The release of CPK and LDH into the culture medium was analyzed to evaluate the effects of SQS and PKCε inhibitor εV1–2 on cardiomyocyte death. As shown in Fig. 2, a significant increase in CPK and LDH levels was observed in the sI/R group compared to that in the control group (P<0.01), which was significantly inhibited by pre-treatment with SQS (P<0.01 vs. sI/R group). Of note, the release of CPK and LDH in the group additionally pre-treated with εV1–2 prior to sI/R was enhanced when compared with that in the SQS+sI/R group (P<0.01) (Fig. 2), indicating that SQS may exert its protective effects via PKCε. Furthermore, the results of the MTS assay showed that SQS significantly increased cardiomyocyte viability following sI/R (P<0.01), which was significantly inhibited by co-treatment with εV1–2 (P<0.01 vs. SQS+sI/R group) (Fig. 3). These data suggested that PKCε is required for SQS to elicit its cardioprotective effects.

To investigate whether PKCε is implicated in the inhibitory effects of SQS on the elevation of [Cl⁻]_i induced by sI/R, cardiomyocytes were treated with PKCε inhibitor εV1–2 in combination with SQS and [Cl⁻]_i was assessed via MQAE staining and flow cytometric analysis. As shown in Fig. 4, SQS pre-treatment abrogated the increases in [Cl⁻]_i in cardiomyocytes following sI/R (P<0.01 vs. sI/R group), which was inhibited by the selective PKCε inhibitor εV1–2 (P<0.01 vs. SQS+sI/R group). These results indicated that activation of PKCε is required for SQS to inhibit sI/R-induced elevation of [Cl⁻]_i.

As the decrease of Δψm induced by Cl⁻ influx reflects the opening of the mPTP, which results in a ROS burst, the present study assessed the effects of SQS on sI/R-induced changes in Δψm in cardiomyocytes as well as the possible involvement of PKCε. As shown in Fig. 5, sI/R decreased the Δψm as indicated by a decrease in the ratio of red to green fluorescence intensity (P<0.01 vs. control group). However, pre-treatment with SQS significantly attenuated the loss of Δψm (P<0.01 vs. sI/R group). As expected, the restorative effect of SQS on the Δψm was inhibited by εV1–2 (P<0.01 vs. SQS+sI/R group), indicating that PKCε is required for SQS-mediated attenuation of Δψm loss following sI/R in cardiomyocytes.

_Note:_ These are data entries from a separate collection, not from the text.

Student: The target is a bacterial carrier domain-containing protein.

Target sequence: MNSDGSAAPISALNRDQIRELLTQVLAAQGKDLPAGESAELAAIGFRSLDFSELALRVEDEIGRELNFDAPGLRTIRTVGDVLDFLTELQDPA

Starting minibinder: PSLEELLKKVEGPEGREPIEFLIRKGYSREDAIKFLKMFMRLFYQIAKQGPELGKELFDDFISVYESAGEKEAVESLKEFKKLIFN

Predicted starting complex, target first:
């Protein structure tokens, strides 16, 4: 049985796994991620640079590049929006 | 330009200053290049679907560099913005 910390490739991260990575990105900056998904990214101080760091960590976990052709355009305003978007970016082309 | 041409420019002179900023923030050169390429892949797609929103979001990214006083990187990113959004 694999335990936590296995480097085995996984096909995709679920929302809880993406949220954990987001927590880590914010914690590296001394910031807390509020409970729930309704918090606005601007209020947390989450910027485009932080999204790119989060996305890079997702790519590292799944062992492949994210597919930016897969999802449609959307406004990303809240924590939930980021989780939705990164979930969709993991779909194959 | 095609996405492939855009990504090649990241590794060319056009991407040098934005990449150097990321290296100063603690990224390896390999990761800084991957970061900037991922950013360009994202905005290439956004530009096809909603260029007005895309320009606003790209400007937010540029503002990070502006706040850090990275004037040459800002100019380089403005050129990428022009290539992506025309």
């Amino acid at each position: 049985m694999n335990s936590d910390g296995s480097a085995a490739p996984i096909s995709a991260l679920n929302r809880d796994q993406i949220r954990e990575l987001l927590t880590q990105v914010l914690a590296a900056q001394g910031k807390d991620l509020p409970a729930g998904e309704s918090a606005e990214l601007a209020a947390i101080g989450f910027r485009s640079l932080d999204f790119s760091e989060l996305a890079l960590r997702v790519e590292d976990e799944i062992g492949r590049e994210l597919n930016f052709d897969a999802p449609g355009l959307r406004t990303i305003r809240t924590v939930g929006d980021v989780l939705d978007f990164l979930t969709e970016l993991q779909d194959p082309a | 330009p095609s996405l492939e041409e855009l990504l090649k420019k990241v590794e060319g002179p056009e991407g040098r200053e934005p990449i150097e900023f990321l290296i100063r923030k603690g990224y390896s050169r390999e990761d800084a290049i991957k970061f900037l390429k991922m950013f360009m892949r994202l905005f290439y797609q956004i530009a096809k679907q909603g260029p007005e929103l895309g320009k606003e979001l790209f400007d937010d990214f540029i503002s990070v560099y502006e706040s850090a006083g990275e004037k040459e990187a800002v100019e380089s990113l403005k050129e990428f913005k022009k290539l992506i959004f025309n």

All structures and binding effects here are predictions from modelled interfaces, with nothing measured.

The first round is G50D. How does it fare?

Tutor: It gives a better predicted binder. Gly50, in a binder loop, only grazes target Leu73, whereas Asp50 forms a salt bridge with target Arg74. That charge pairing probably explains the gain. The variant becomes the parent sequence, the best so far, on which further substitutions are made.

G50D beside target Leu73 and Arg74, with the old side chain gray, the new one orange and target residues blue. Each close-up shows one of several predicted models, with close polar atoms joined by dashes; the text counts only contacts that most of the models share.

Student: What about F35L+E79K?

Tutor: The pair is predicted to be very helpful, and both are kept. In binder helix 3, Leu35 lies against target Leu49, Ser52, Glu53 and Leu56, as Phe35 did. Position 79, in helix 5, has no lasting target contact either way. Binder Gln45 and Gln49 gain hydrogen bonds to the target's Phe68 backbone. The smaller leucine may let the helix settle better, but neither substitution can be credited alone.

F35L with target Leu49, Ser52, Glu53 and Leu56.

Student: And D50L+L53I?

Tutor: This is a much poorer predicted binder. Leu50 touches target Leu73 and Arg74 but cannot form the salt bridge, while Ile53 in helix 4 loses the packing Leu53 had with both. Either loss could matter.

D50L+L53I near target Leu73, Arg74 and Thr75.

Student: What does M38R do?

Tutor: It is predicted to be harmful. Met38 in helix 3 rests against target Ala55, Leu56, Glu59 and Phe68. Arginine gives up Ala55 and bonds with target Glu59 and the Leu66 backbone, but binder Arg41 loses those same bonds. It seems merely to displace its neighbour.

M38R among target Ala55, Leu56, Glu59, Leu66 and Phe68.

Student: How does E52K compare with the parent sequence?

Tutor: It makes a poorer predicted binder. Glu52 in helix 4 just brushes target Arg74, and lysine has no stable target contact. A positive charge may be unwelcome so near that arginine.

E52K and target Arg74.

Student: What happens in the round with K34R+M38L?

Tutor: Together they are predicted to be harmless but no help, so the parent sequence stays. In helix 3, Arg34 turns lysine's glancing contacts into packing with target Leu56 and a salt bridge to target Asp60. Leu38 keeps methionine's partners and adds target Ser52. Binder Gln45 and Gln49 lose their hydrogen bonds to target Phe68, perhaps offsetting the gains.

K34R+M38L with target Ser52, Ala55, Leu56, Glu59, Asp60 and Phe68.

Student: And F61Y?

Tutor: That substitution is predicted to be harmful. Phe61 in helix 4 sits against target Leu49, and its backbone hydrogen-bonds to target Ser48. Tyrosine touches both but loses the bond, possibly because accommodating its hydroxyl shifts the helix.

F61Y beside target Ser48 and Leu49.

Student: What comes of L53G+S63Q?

Intracellular ROS levels were assessed by measuring cDCF fluorescence intensity. As shown in Fig. 6, sI/R induced marked intracellular ROS production, while pre-treatment with SQS inhibited ROS production induced by sI/R. Co-treatment with εV1–2 attenuated the inhibitory effects of SQS on ROS production induced by sI/R, indicating that PKCε is required for SQS to inhibit sI/R-induced ROS production.